[ASSIGNMENT]:
The pictures in the data below are to be omitted; all else must be duplicated exactly.

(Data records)
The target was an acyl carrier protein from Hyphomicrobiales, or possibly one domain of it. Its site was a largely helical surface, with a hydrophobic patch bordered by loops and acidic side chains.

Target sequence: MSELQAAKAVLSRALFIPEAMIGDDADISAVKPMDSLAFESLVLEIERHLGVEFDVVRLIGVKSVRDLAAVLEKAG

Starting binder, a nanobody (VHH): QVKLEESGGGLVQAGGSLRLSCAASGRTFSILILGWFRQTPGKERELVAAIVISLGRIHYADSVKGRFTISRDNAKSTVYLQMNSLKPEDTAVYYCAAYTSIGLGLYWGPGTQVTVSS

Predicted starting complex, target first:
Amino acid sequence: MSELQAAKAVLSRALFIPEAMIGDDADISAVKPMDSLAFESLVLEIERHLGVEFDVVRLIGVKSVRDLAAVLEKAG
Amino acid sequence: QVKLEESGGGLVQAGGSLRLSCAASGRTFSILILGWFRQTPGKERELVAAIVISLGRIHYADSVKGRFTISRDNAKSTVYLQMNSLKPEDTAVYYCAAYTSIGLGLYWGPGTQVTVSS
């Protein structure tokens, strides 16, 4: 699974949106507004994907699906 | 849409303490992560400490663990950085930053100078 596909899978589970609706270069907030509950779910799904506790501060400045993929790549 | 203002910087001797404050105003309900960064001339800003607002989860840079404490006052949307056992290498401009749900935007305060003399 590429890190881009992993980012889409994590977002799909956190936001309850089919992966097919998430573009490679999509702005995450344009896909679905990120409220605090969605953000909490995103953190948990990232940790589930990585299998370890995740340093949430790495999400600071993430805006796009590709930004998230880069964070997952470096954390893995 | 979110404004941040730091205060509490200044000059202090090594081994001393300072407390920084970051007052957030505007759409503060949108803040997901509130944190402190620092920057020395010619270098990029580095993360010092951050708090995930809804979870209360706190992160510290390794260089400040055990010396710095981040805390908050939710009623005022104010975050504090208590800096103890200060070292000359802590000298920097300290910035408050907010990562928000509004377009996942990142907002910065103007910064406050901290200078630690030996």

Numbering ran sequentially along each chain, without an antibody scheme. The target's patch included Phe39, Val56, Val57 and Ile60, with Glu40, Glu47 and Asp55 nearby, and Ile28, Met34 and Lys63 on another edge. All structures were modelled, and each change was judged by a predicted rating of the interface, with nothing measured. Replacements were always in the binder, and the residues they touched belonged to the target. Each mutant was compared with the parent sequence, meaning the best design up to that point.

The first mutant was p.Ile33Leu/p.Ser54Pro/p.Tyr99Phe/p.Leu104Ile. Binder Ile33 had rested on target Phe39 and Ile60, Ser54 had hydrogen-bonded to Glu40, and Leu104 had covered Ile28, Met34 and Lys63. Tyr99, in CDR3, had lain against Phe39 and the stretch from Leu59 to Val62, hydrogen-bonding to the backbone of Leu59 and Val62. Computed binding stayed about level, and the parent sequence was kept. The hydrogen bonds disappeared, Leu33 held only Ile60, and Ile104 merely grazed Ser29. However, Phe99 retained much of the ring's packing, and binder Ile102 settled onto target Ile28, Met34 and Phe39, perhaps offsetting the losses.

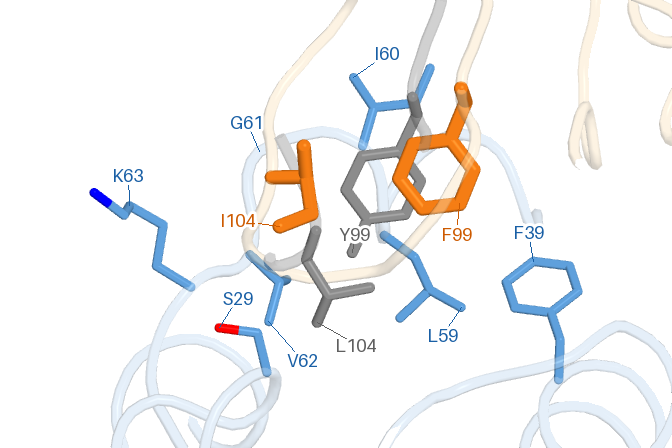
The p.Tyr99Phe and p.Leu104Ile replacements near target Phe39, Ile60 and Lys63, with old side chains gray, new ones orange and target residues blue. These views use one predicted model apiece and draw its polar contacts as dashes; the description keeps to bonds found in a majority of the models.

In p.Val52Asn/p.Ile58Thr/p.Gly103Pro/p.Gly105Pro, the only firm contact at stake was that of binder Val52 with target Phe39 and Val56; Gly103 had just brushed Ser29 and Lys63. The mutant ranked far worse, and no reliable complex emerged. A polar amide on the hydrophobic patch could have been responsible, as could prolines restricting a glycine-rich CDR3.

[EXERCISE RESULT]:
The target was an acyl carrier protein from Hyphomicrobiales, or possibly one domain of it. Its site was a largely helical surface, with a hydrophobic patch bordered by loops and acidic side chains.

Target sequence: MSELQAAKAVLSRALFIPEAMIGDDADISAVKPMDSLAFESLVLEIERHLGVEFDVVRLIGVKSVRDLAAVLEKAG

Starting binder, a nanobody (VHH): QVKLEESGGGLVQAGGSLRLSCAASGRTFSILILGWFRQTPGKERELVAAIVISLGRIHYADSVKGRFTISRDNAKSTVYLQMNSLKPEDTAVYYCAAYTSIGLGLYWGPGTQVTVSS

Predicted starting complex, target first:
Amino acid sequence: MSELQAAKAVLSRALFIPEAMIGDDADISAVKPMDSLAFESLVLEIERHLGVEFDVVRLIGVKSVRDLAAVLEKAG
Amino acid sequence: QVKLEESGGGLVQAGGSLRLSCAASGRTFSILILGWFRQTPGKERELVAAIVISLGRIHYADSVKGRFTISRDNAKSTVYLQMNSLKPEDTAVYYCAAYTSIGLGLYWGPGTQVTVSS
């Protein structure tokens, strides 16, 4: 699974949106507004994907699906 | 849409303490992560400490663990950085930053100078 596909899978589970609706270069907030509950779910799904506790501060400045993929790549 | 203002910087001797404050105003309900960064001339800003607002989860840079404490006052949307056992290498401009749900935007305060003399 590429890190881009992993980012889409994590977002799909956190936001309850089919992966097919998430573009490679999509702005995450344009896909679905990120409220605090969605953000909490995103953190948990990232940790589930990585299998370890995740340093949430790495999400600071993430805006796009590709930004998230880069964070997952470096954390893995 | 979110404004941040730091205060509490200044000059202090090594081994001393300072407390920084970051007052957030505007759409503060949108803040997901509130944190402190620092920057020395010619270098990029580095993360010092951050708090995930809804979870209360706190992160510290390794260089400040055990010396710095981040805390908050939710009623005022104010975050504090208590800096103890200060070292000359802590000298920097300290910035408050907010990562928000509004377009996942990142907002910065103007910064406050901290200078630690030996």

Numbering ran sequentially along each chain, without an antibody scheme. The target's patch included Phe39, Val56, Val57 and Ile60, with Glu40, Glu47 and Asp55 nearby, and Ile28, Met34 and Lys63 on another edge. All structures were modelled, and each change was judged by a predicted rating of the interface, with nothing measured. Replacements were always in the binder, and the residues they touched belonged to the target. Each mutant was compared with the parent sequence, meaning the best design up to that point.

The first mutant was p.Ile33Leu/p.Ser54Pro/p.Tyr99Phe/p.Leu104Ile. Binder Ile33 had rested on target Phe39 and Ile60, Ser54 had hydrogen-bonded to Glu40, and Leu104 had covered Ile28, Met34 and Lys63. Tyr99, in CDR3, had lain against Phe39 and the stretch from Leu59 to Val62, hydrogen-bonding to the backbone of Leu59 and Val62. Computed binding stayed about level, and the parent sequence was kept. The hydrogen bonds disappeared, Leu33 held only Ile60, and Ile104 merely grazed Ser29. However, Phe99 retained much of the ring's packing, and binder Ile102 settled onto target Ile28, Met34 and Phe39, perhaps offsetting the losses.

The p.Tyr99Phe and p.Leu104Ile replacements near target Phe39, Ile60 and Lys63, with old side chains gray, new ones orange and target residues blue. These views use one predicted model apiece and draw its polar contacts as dashes; the description keeps to bonds found in a majority of the models.

In p.Val52Asn/p.Ile58Thr/p.Gly103Pro/p.Gly105Pro, the only firm contact at stake was that of binder Val52 with target Phe39 and Val56; Gly103 had just brushed Ser29 and Lys63. The mutant ranked far worse, and no reliable complex emerged. A polar amide on the hydrophobic patch could have been responsible, as could prolines restricting a glycine-rich CDR3.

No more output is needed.